• **Work to be completed**
In the records that follow, how many lines contain the word "Evaluate"? Give only that figure.

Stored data
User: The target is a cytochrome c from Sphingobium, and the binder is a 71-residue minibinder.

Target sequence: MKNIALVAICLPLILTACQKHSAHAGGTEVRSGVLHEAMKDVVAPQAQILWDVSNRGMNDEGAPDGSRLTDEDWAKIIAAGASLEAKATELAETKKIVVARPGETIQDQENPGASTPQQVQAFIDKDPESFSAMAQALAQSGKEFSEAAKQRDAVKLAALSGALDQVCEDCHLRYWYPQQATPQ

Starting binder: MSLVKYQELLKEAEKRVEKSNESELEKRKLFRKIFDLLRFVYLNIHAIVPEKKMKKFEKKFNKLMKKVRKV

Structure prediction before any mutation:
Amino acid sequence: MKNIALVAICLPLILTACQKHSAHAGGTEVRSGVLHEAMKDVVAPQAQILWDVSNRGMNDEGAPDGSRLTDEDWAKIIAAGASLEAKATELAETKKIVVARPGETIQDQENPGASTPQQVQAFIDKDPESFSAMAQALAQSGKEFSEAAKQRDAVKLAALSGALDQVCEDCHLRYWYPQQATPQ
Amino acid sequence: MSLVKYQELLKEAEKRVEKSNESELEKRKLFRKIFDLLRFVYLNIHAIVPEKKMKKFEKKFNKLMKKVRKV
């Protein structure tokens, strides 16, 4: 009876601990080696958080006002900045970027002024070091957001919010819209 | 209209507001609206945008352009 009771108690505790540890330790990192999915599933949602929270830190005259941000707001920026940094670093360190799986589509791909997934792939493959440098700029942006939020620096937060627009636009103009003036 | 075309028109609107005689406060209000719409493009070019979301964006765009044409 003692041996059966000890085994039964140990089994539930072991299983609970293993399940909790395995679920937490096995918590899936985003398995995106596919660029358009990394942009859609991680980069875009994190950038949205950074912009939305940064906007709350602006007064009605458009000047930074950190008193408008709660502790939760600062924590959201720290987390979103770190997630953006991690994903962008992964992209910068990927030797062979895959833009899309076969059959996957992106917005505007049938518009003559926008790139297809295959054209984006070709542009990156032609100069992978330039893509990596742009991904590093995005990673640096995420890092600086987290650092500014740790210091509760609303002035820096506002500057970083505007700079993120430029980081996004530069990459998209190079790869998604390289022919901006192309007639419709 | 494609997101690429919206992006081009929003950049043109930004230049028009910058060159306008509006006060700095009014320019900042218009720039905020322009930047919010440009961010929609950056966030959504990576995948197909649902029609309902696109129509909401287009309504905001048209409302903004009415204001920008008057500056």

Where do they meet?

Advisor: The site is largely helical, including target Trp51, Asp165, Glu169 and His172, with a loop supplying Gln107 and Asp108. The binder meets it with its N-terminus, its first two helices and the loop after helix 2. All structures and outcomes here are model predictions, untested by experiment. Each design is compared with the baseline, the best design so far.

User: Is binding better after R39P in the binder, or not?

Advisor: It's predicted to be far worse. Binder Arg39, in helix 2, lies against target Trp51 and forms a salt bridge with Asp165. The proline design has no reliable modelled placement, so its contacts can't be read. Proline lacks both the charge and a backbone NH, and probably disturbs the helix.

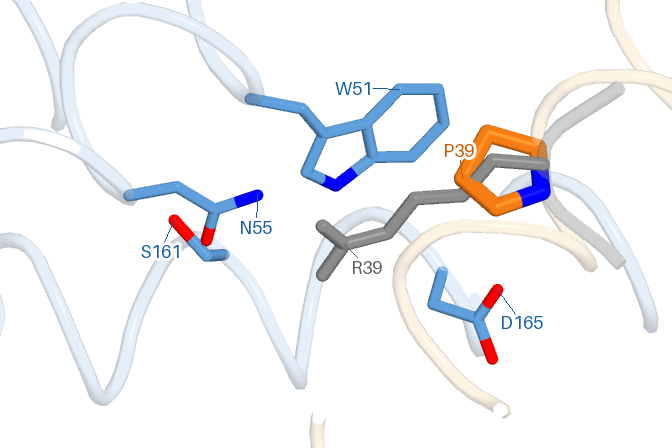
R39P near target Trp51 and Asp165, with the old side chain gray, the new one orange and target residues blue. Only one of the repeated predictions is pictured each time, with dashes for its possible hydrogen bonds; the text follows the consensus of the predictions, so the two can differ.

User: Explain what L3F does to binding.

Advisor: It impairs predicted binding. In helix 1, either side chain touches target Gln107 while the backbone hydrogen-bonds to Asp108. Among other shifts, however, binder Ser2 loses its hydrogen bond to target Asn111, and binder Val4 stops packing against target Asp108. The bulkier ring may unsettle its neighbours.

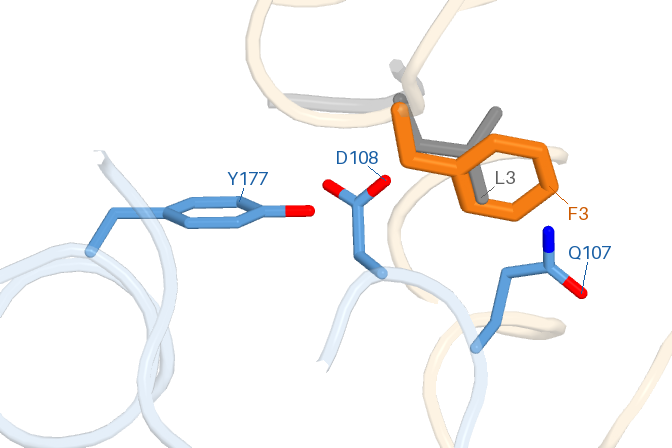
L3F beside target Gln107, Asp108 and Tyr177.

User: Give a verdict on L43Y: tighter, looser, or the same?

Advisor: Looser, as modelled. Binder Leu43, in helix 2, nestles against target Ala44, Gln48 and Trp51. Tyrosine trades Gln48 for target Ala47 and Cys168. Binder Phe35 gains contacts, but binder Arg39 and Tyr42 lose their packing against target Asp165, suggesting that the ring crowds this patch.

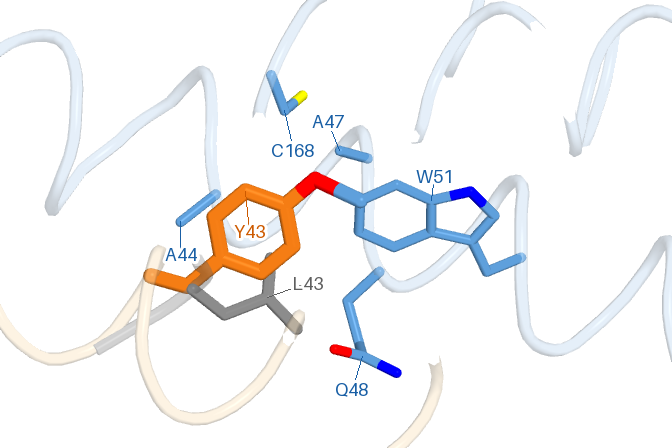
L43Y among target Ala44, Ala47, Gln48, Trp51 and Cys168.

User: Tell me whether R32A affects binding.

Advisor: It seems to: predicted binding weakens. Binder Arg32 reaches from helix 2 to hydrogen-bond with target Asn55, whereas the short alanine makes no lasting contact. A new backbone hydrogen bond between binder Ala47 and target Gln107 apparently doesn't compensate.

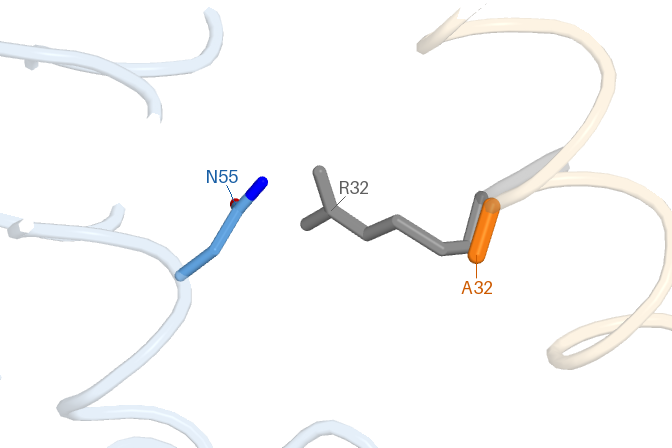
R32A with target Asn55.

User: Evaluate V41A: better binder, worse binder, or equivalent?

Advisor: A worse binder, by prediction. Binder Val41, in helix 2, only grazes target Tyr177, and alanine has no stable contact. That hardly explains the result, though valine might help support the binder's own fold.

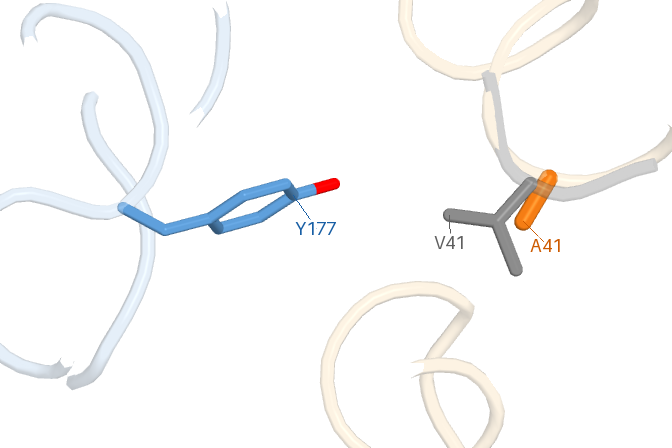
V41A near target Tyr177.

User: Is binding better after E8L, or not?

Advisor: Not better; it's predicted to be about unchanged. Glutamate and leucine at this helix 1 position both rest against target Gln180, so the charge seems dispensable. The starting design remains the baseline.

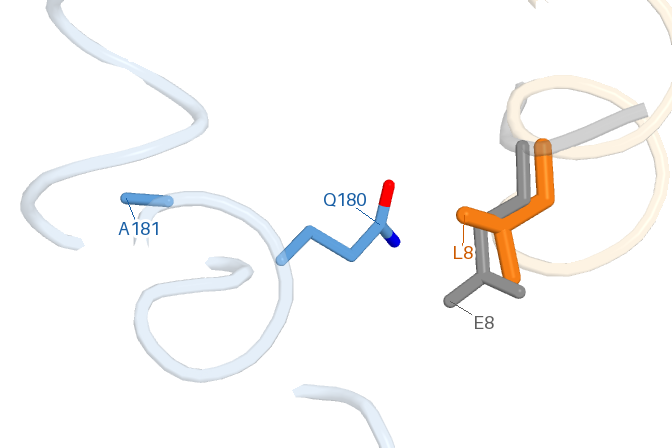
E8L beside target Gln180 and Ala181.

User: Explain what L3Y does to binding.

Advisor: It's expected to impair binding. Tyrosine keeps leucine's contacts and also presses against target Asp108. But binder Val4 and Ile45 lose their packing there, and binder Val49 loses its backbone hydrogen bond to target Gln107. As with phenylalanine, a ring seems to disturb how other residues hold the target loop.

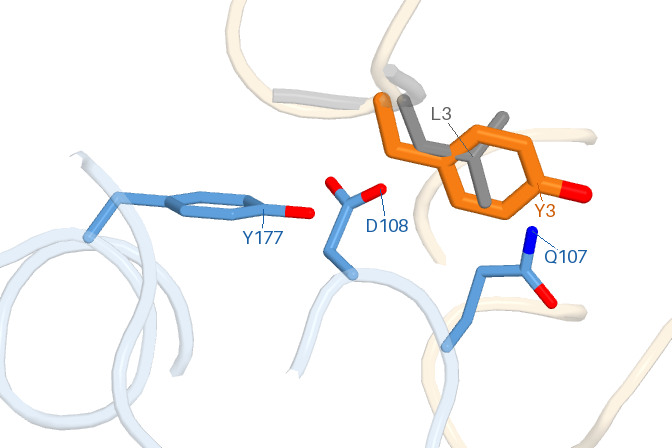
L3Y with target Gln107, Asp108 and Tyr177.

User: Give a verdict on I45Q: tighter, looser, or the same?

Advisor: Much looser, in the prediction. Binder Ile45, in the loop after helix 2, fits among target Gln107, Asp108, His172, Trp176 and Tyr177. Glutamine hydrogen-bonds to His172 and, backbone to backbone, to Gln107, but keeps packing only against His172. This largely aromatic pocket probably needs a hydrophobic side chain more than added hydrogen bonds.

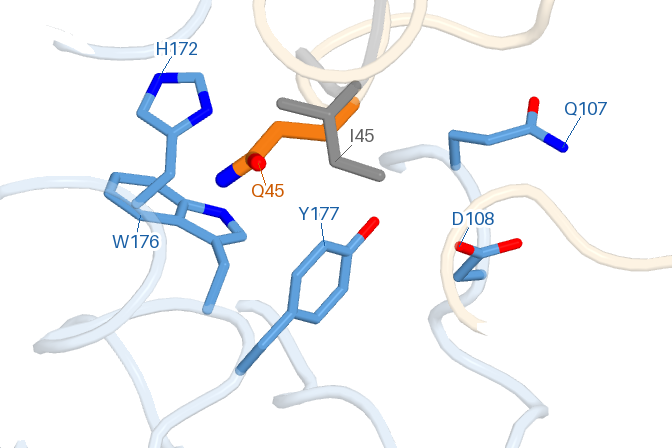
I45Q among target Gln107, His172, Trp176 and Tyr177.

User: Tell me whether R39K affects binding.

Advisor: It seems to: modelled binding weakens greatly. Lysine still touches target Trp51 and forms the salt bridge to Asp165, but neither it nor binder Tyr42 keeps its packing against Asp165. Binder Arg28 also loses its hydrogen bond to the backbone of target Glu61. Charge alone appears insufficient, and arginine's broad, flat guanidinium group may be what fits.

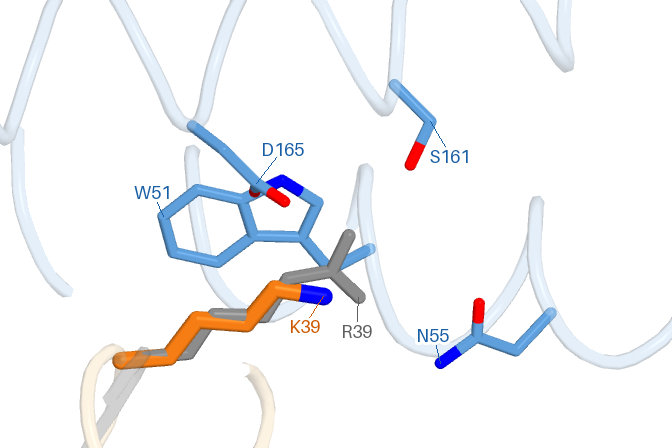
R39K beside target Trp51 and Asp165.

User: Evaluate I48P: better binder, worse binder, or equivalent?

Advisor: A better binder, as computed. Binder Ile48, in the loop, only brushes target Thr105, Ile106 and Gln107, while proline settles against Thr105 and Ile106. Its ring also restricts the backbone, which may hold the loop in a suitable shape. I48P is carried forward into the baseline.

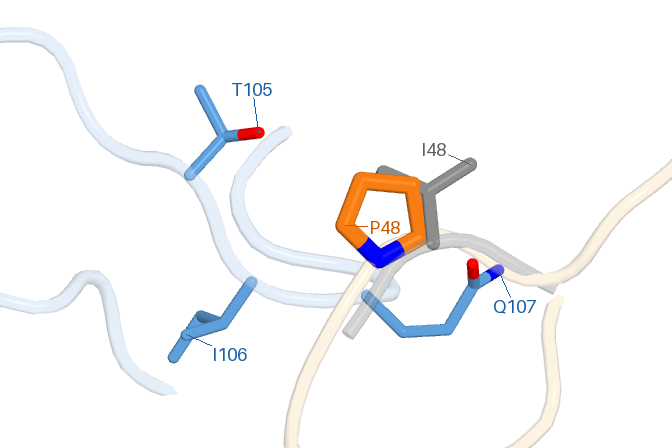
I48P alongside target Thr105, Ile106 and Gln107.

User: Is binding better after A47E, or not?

• **Response to this task**
2